An urgent and steadily increasing need exists worldwide for a greater supply of donor thoracic organs. Xenotransplantation offers the possibility of an unlimited supply of hearts and lungs that could be available electively when required. However, antibody-mediated mechanisms cause the rejection of pig organs transplanted into non-human primates, and these mechanisms provide major immunologic barriers that have not yet been overcome.

In August 1999, ISHLT established a Xenotransplantation Advisory Committee to develop a paper on the the present status of xenotransplantation (XTx) and its potential role in the future of treating patients with end-stage cardiac and pulmonary diseases. The committee was made up of members from a wide geographic background and diverse professional interest to consider the topic in a global context.

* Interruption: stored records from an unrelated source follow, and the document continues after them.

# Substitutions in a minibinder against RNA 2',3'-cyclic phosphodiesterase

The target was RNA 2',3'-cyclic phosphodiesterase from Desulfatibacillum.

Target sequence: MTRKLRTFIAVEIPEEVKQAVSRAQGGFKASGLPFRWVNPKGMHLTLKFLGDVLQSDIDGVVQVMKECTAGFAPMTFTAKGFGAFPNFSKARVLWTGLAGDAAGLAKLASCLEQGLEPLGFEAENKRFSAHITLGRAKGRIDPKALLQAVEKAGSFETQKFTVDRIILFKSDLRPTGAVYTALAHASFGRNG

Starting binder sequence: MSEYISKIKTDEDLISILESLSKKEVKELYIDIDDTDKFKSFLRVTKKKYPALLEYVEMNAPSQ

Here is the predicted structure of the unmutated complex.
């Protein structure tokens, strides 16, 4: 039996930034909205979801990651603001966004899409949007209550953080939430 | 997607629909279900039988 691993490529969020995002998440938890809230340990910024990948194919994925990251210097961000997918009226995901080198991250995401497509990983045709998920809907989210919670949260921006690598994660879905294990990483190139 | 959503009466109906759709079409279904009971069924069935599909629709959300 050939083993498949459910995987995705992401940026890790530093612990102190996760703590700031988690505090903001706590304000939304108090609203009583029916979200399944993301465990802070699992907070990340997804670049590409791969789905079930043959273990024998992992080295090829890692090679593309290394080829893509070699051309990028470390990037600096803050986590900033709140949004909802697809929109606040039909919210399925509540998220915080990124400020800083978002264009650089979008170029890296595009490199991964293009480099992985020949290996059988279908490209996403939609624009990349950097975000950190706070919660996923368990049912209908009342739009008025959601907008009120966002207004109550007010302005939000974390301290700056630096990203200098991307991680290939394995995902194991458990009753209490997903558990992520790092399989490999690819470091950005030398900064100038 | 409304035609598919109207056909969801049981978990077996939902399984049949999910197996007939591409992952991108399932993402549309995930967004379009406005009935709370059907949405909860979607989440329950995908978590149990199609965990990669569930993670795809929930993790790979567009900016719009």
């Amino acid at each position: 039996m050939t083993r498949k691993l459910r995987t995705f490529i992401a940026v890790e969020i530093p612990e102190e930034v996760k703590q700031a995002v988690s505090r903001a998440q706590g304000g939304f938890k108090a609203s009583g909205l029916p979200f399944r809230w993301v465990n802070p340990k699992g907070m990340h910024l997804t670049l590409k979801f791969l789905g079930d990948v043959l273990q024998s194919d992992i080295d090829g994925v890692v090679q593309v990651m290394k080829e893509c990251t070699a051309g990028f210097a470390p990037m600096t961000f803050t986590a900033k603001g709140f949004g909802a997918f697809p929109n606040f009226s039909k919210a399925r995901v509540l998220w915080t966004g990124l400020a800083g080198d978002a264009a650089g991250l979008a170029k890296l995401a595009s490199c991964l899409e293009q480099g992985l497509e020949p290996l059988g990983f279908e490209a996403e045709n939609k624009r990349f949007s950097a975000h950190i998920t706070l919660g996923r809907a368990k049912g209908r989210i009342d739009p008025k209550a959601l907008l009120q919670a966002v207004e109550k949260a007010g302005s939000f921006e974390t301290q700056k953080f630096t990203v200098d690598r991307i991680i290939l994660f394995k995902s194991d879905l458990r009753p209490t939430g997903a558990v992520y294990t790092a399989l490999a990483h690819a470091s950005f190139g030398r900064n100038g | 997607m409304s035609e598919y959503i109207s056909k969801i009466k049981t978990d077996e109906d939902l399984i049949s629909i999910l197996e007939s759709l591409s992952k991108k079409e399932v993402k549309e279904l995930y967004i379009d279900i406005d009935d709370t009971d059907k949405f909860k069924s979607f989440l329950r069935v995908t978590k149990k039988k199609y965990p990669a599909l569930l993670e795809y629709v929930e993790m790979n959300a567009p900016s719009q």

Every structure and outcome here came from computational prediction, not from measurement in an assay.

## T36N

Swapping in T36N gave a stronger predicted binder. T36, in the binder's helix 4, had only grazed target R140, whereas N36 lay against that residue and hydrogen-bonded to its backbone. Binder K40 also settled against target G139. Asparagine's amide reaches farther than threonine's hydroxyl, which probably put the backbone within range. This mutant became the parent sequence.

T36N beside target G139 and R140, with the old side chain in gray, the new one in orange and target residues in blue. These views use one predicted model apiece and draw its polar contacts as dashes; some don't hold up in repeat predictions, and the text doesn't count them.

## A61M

Members considered the need for a new source of thoracic organs for transplantation; the potential of XTx to fulfill this need in comparison with other therapeutic modalities; the immune barriers and potential complications of clinical XTx; as well as some of its ethical, regulatory, and financial aspects. They also considered the results believed to be necessary in experimental models before progression to a clinical trial should be undertaken, the criteria for patient selection for the initial clinical trials, and the results necessary in the clinical trials to further pursue this field of therapy. The group also assessed whether the state of the science was adequate at this stage to initiate a clinical trial, what regulatory mechanisms would be advisable to oversee such a trial, and who or what body should financially support such a trial.

This document presents a number of conclusions from the ISHLT Xenotransplantation Advisory Committee on the current status of xenotransplantation with regard to thoracic organs, and provides recommendations relating to eventual clinical trials.